SALIM LONE: Without any question. I mean, I’m glad you raised the issue of China, because China, as I said earlier, is interested in the same oil and other resources that Africa offers. But how differently it is pursuing it. It is going there and making bilateral agreements, giving aid, etc. And, in fact, India is also quite interested in Africa. It’s not so much talked about.

But this is actually a very wonderful development potentially. The rise of China, within Africa, and India, as antagonists, so to speak, to the U.S., could create a bipolarity. I mean, one of the great problems you have in the world today is that it’s a unipolar world. There’s only one superpower. And the gross crimes the U.S. has committed, most of them in recent history, have come since the collapse of the Soviet Union, because the U.S. is free to do as it wishes. So if we can, in our region, have China and India as a competing powers, there is some hope that it will help push the U.S. towards moderation.

But one of the great problems here is that so little is known about Somalia and the region. We have a situation where Barack Obama is on the same page with George Bush on the question of Somalia. He is a co-sponsor of an amendment at the moment on Somalia, which is, you know, designed to root out tourism, etc., etc. We need to reach out to —

AMY GOODMAN: Barack Obama, whose father comes from Kenya.

SALIM LONE: From Kenya. Even though his father comes from Kenya, he does not know enough about what the U.S. is actually doing, because he co-signed — he’s one of the co-sponsors. So we need to reach out to people like Barack Obama and the many of the senators and congresspeople who care. But they don’t know. And I’m so glad that you do as much as you do on Somalia and that region, because we need to inform them, so that they can take action and change policy.

AMY GOODMAN: Salim Lone, you survived the attack on the U.N. compound, when many of your colleagues did not. What happened that day? Why were you not in the building?

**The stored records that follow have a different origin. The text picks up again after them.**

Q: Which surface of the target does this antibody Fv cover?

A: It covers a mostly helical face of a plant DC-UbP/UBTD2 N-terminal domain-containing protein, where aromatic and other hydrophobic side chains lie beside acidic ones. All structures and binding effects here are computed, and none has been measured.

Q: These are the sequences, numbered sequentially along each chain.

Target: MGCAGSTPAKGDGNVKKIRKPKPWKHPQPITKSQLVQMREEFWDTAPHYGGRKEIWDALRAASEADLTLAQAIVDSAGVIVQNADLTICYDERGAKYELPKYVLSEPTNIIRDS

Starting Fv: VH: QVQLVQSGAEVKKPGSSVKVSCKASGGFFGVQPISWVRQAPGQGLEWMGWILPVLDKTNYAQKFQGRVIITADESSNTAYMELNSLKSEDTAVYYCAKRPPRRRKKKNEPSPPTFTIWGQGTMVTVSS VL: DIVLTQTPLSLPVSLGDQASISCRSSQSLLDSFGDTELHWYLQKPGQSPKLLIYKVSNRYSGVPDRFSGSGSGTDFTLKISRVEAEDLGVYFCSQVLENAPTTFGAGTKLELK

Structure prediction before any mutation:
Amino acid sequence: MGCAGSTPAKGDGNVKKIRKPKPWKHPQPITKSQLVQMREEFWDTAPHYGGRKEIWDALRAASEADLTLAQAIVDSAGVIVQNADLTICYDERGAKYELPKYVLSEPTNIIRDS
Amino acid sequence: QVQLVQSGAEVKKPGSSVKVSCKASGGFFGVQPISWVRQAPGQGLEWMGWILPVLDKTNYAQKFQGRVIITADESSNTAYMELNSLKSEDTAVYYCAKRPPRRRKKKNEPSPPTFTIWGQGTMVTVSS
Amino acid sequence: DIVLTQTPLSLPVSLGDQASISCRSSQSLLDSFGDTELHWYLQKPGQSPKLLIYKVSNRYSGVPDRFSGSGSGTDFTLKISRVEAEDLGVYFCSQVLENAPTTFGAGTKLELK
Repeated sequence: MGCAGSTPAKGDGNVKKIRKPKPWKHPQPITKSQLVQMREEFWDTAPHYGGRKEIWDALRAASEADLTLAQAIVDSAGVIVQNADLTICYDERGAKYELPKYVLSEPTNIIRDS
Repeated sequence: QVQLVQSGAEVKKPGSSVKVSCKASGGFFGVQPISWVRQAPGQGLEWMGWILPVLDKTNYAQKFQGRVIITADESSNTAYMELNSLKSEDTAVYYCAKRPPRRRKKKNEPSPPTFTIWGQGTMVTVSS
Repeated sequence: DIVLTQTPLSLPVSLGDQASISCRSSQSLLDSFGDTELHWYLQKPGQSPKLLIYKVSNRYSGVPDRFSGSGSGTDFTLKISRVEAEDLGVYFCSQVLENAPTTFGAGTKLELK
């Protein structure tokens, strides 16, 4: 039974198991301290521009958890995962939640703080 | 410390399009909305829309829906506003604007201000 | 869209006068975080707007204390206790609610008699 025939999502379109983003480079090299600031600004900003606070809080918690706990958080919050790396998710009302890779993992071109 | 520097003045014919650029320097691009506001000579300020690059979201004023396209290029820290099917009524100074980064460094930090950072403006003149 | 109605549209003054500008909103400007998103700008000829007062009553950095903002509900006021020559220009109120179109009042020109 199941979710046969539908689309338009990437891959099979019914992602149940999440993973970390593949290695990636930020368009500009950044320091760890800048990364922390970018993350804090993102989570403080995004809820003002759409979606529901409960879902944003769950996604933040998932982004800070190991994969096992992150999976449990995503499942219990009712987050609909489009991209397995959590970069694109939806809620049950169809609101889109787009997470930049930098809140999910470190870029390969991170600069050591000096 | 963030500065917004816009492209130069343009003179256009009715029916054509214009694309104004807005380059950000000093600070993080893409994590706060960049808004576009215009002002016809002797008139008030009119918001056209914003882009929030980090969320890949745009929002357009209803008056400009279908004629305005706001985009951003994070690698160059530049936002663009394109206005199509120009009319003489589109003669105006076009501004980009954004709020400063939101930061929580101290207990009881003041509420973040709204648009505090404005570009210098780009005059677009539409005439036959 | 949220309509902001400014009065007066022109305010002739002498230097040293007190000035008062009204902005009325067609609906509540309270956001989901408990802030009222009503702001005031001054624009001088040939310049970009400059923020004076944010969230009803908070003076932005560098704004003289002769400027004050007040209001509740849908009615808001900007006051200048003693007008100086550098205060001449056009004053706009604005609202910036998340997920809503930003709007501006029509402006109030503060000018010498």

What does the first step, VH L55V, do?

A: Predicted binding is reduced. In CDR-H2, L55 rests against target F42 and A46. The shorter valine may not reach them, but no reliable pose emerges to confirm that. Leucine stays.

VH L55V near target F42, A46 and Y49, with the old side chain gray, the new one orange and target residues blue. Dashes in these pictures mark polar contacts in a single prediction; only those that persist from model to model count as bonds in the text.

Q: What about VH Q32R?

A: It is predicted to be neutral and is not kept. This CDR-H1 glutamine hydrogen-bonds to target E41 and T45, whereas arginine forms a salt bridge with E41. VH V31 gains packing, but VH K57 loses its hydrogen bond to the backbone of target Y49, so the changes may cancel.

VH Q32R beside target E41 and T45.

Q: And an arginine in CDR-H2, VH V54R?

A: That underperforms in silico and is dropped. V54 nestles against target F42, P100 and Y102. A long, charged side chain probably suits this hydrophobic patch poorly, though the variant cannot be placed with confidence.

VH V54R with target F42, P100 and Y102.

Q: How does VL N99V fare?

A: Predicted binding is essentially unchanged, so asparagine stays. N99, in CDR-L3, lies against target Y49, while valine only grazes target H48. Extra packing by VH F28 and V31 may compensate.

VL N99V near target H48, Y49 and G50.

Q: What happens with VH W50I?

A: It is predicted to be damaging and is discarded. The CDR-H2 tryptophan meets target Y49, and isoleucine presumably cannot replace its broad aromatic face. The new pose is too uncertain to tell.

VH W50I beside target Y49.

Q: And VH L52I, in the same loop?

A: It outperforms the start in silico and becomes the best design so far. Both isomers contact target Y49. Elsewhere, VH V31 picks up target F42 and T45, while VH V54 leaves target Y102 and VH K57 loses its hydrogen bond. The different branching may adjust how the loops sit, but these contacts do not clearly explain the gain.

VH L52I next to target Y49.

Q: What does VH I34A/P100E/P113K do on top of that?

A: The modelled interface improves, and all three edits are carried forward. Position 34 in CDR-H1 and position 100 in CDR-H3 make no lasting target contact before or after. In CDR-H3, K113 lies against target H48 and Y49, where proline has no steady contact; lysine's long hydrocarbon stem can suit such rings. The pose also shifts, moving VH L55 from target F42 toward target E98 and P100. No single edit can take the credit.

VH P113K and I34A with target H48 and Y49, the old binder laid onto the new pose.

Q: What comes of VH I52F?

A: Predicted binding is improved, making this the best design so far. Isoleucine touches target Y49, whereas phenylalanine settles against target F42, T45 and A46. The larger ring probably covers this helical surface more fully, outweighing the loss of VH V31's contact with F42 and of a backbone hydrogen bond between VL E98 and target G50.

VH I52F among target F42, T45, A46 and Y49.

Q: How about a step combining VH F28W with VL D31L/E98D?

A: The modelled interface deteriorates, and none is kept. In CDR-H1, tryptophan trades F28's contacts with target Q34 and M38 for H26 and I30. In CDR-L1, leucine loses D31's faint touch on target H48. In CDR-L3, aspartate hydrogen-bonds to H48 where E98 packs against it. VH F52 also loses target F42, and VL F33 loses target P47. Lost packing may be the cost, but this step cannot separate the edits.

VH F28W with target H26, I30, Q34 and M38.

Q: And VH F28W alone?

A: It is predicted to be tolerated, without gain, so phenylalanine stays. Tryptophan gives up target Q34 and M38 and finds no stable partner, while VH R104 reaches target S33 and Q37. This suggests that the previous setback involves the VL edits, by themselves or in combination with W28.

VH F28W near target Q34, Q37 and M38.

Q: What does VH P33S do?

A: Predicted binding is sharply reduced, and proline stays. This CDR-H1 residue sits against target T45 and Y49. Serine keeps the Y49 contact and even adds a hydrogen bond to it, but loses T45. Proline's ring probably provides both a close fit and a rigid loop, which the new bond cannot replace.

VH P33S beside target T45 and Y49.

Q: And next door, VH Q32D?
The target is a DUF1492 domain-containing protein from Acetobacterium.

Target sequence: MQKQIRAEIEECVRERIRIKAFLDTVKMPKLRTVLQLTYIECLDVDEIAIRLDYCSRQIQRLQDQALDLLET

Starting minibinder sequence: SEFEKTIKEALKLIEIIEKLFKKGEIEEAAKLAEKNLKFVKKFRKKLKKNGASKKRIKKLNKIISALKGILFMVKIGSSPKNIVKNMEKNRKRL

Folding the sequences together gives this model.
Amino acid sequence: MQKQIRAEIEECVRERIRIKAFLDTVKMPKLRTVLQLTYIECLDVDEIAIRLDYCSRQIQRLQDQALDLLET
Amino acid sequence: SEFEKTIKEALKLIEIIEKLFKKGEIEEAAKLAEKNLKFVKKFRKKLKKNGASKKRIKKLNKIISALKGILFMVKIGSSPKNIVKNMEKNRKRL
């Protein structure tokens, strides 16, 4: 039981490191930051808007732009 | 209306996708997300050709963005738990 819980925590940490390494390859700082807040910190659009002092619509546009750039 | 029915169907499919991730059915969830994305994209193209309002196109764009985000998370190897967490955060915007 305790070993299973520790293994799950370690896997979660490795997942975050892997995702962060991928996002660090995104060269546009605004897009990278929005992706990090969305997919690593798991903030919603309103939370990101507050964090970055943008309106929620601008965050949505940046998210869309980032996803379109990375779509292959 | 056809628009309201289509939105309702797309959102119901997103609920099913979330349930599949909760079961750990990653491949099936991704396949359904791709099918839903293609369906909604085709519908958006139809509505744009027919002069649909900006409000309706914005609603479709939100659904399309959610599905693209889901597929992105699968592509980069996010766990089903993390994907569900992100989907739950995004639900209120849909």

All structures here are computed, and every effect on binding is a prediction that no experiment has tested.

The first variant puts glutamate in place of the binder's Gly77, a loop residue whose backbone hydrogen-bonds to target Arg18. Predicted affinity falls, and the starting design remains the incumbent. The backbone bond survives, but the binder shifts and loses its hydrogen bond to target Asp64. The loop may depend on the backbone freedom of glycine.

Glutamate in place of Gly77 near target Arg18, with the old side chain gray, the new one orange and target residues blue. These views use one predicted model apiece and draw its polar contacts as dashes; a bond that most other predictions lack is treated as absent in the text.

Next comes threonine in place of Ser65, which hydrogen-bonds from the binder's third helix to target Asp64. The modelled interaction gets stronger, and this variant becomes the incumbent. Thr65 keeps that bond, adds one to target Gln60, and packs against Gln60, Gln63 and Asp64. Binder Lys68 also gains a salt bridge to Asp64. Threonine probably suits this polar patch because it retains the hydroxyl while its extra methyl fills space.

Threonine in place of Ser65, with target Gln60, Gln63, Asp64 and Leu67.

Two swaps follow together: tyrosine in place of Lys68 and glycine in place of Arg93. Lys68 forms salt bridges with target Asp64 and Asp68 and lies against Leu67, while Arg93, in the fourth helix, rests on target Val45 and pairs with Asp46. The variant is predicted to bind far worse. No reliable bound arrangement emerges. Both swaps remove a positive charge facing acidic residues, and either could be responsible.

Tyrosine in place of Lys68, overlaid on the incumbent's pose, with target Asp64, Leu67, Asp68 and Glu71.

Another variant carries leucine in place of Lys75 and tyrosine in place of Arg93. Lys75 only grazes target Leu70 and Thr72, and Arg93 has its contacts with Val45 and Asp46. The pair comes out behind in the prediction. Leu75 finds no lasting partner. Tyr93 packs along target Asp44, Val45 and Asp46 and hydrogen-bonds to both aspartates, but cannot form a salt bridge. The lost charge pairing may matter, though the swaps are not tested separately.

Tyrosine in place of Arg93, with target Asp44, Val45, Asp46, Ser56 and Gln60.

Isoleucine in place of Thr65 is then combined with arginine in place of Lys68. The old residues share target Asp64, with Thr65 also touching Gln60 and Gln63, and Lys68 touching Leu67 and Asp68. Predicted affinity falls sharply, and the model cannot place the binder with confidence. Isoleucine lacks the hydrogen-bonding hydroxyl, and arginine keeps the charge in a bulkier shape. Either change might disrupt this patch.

SALIM LONE: Well, you know, it’s interesting. Two things. First, I will say that that very morning I had organized a meeting of all the communication officers to discuss the falling image of the U.N. in Iraq. And we were really worried that very morning that we could be attacked. But in terms of the specific question, I was going to be part of that meeting in the afternoon at 4:00, where Arthur Helton and a colleague, very interested in the civilian toll the Iraq War was taking, even at that time, had come to see Sergio. And Sergio asked me just before the meeting to please go and write a statement about the killing outside Abu Ghraib prison of Mazen Dana, a Reuters cameraman. And, you know, that saved my life, but didn’t save any of the others, but —

AMY GOODMAN: Well, I want to thank you very much, Salim Lone. I wish we had more time to talk. But for now, Salim Lone, former spokesman for the U.N. mission in Iraq, now a columnist for the Daily Nation in Kenya, in New York for this few days. Thanks so much for joining us.

SALIM LONE: Thank you very much, Amy.